Saturday, October 18, 2008

Caligula's Assassination Site Discovered

"Caligula Depositing the Ashes of His Mother and Brother in the Tomb of His Ancestors," by Eustache Le Sueur, 1647.


Archaeologists in Rome have found the underground passage where members of the Praetorian Guard assassinated the cruel Emperor Caligula.

The underground corridor discovered beneath the imperial palaces on Palatine Hill matches exactly the description given by the Roman historian Suetonius, who wrote that the Emperor was stabbed to death there after watching an entertainment, as the result of a conspiracy hatched in the Roman Senate.

Gaius Julius Caesar Augustus Germanicus ~ who lived from 12 to 41 AD and was known by his nickname Caligula (Little Boots) ~ was the third emperor of the Roman Empire after Augustus and Tiberius, and like them a member of the Julio-Claudian dynasty.

According to the London Times:

Unlike his father Germanicus, a widely admired and upright Roman general, Caligula became a byword for cruelty, excess, insanity and sexual perversion. His nickname derived from the fact that as a small boy he dressed up in a miniature uniform while accompanying his father on military campaigns.
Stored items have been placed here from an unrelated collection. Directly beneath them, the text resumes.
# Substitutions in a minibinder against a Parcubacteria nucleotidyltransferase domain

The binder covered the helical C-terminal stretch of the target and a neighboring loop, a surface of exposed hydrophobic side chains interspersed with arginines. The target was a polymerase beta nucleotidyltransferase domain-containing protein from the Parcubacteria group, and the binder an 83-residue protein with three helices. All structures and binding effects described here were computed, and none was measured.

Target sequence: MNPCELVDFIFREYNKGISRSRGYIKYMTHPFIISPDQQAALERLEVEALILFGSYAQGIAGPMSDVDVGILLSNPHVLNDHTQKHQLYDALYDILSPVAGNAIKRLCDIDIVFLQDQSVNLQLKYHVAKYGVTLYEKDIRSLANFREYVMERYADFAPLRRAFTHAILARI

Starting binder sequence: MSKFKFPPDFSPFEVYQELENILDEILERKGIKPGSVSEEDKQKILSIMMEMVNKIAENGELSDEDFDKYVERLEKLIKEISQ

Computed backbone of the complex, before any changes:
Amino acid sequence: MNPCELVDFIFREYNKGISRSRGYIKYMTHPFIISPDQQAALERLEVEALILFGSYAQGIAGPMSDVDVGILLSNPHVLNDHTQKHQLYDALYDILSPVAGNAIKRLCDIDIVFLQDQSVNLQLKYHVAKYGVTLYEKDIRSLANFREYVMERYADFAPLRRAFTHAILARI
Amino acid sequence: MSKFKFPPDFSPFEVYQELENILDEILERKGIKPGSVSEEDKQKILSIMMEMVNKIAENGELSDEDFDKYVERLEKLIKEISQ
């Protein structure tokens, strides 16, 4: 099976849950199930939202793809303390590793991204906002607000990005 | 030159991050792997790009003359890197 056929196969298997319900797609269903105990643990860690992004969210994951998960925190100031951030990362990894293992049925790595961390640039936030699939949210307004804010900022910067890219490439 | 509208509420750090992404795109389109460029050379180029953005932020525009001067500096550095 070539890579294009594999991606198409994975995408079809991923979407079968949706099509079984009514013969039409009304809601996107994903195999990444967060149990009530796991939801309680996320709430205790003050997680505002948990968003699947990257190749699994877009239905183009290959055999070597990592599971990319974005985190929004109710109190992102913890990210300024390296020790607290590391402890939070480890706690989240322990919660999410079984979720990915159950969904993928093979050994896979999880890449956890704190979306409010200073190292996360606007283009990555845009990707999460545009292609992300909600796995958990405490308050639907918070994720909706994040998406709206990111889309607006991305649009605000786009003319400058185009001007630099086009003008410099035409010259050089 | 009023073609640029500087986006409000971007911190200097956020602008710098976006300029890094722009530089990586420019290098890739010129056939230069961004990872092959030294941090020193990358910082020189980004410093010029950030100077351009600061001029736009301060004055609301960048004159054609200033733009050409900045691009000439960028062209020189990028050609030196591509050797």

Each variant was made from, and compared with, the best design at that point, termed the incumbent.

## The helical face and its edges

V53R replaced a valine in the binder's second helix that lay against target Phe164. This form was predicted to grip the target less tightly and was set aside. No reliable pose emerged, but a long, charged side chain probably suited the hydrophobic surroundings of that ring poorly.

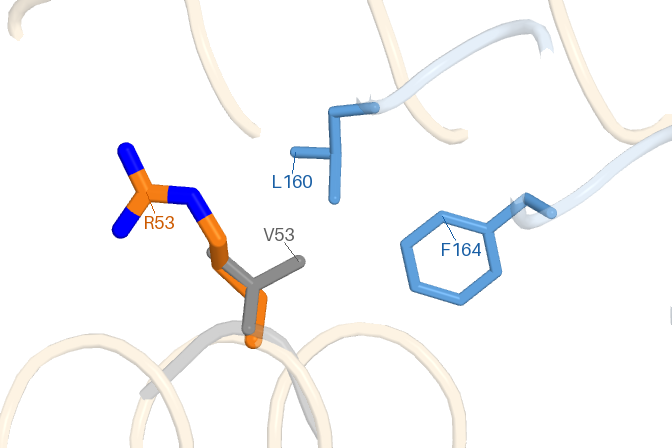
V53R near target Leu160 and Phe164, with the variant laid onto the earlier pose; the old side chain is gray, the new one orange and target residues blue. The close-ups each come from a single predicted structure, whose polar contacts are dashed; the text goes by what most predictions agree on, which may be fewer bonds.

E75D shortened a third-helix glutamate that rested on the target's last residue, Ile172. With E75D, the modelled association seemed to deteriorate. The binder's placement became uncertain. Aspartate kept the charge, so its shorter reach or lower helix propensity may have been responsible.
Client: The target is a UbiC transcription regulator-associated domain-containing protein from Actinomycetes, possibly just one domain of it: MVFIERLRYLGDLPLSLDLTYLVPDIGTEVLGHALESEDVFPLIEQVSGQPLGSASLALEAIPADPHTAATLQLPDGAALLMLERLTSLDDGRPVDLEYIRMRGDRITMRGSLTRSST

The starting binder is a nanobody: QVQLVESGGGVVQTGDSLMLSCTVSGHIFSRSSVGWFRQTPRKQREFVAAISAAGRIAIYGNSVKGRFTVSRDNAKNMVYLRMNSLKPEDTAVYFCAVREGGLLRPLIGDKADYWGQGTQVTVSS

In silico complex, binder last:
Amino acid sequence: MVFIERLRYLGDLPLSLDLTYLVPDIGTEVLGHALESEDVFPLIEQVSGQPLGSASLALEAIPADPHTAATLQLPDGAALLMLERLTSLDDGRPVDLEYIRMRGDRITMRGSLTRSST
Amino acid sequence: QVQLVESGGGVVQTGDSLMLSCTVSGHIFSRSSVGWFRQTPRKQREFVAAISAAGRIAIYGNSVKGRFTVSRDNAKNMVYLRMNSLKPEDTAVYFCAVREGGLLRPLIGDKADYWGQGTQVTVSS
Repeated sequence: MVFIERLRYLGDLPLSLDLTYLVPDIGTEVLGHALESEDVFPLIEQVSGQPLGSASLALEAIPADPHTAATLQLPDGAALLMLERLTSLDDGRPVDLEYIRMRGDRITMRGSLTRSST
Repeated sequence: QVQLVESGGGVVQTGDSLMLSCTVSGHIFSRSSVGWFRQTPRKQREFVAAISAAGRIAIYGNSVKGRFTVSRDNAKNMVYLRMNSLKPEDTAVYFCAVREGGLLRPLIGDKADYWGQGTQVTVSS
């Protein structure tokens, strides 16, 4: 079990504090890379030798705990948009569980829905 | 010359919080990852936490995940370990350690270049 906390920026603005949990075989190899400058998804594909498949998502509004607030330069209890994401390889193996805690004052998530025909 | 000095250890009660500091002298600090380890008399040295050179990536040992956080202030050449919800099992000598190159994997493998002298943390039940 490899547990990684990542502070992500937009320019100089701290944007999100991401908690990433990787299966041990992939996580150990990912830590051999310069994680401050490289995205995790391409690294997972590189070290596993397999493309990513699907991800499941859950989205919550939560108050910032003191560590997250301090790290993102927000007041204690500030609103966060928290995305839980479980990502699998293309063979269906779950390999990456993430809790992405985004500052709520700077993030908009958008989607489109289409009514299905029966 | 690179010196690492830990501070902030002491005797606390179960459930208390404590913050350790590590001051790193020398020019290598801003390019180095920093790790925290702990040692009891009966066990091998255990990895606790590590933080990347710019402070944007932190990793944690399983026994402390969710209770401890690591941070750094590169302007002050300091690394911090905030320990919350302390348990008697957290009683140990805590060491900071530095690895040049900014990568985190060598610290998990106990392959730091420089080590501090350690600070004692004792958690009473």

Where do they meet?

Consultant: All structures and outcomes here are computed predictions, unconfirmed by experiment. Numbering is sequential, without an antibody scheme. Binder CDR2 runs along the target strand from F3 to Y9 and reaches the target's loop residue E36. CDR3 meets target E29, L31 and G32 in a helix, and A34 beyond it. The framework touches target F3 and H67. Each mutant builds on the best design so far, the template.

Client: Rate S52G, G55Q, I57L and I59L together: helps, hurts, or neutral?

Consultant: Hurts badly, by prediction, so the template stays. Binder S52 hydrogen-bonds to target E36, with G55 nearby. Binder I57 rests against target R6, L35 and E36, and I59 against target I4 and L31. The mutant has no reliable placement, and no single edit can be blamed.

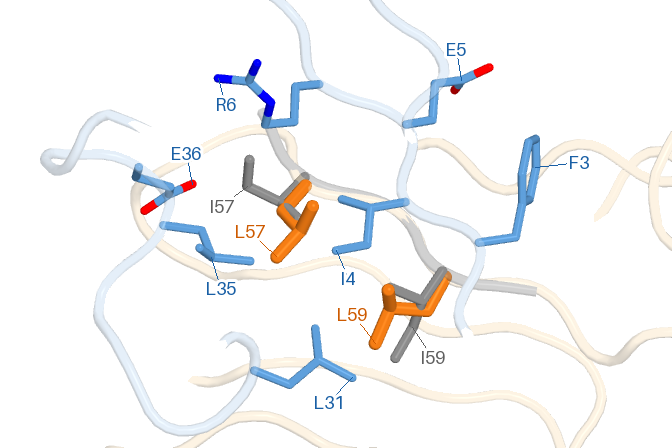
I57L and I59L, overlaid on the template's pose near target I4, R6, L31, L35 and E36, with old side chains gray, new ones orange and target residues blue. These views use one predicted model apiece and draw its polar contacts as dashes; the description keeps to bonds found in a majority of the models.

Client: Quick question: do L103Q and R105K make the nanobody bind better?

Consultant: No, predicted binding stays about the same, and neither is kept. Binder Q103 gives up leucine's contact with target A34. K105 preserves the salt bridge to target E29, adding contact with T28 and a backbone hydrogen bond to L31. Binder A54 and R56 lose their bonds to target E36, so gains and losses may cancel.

Some scholars maintain that Caligula murdered Tiberius to ensure the succession, or at least ordered his murder. On becoming emperor Caligula was at first hailed as the son of Germanicus, but his behaviour became increasingly psychopathic after he fell ill in AD37 and nearly died. He had all possible opponents, real and imagined — including members of his own family — banished or killed, and seized their properties.

He also proclaimed himself a living god. According to Suetonius, Caligula had incestuous sex with with his sisters Agrippina, Drusilla and Julia Livilla. He also supposedly tried to confer the title of consul on his favourite horse, Incitatus, who had a stable of marble and a collar of precious stones, and had flakes of gold mixed into his oats. Some historians have suggested, however, that such stories were embellished or even invented by Caligula’s many enemies.


Maria Antonietta Tomei, a Rome archeologist, said she was “absolutely convinced” that the passage was the one in which Caligula met his end. Although it bore builders’ stamps from the time of Claudius, it already existed at the time of Caligula, and had only been restructured by his uncle and successor.

“It is clear that it was Claudius and not Nero, as commonly thought, who gave shape to the imperial palace complex on the Palatine Hill,” she said.

At right is bust of Caligula from The Louvre.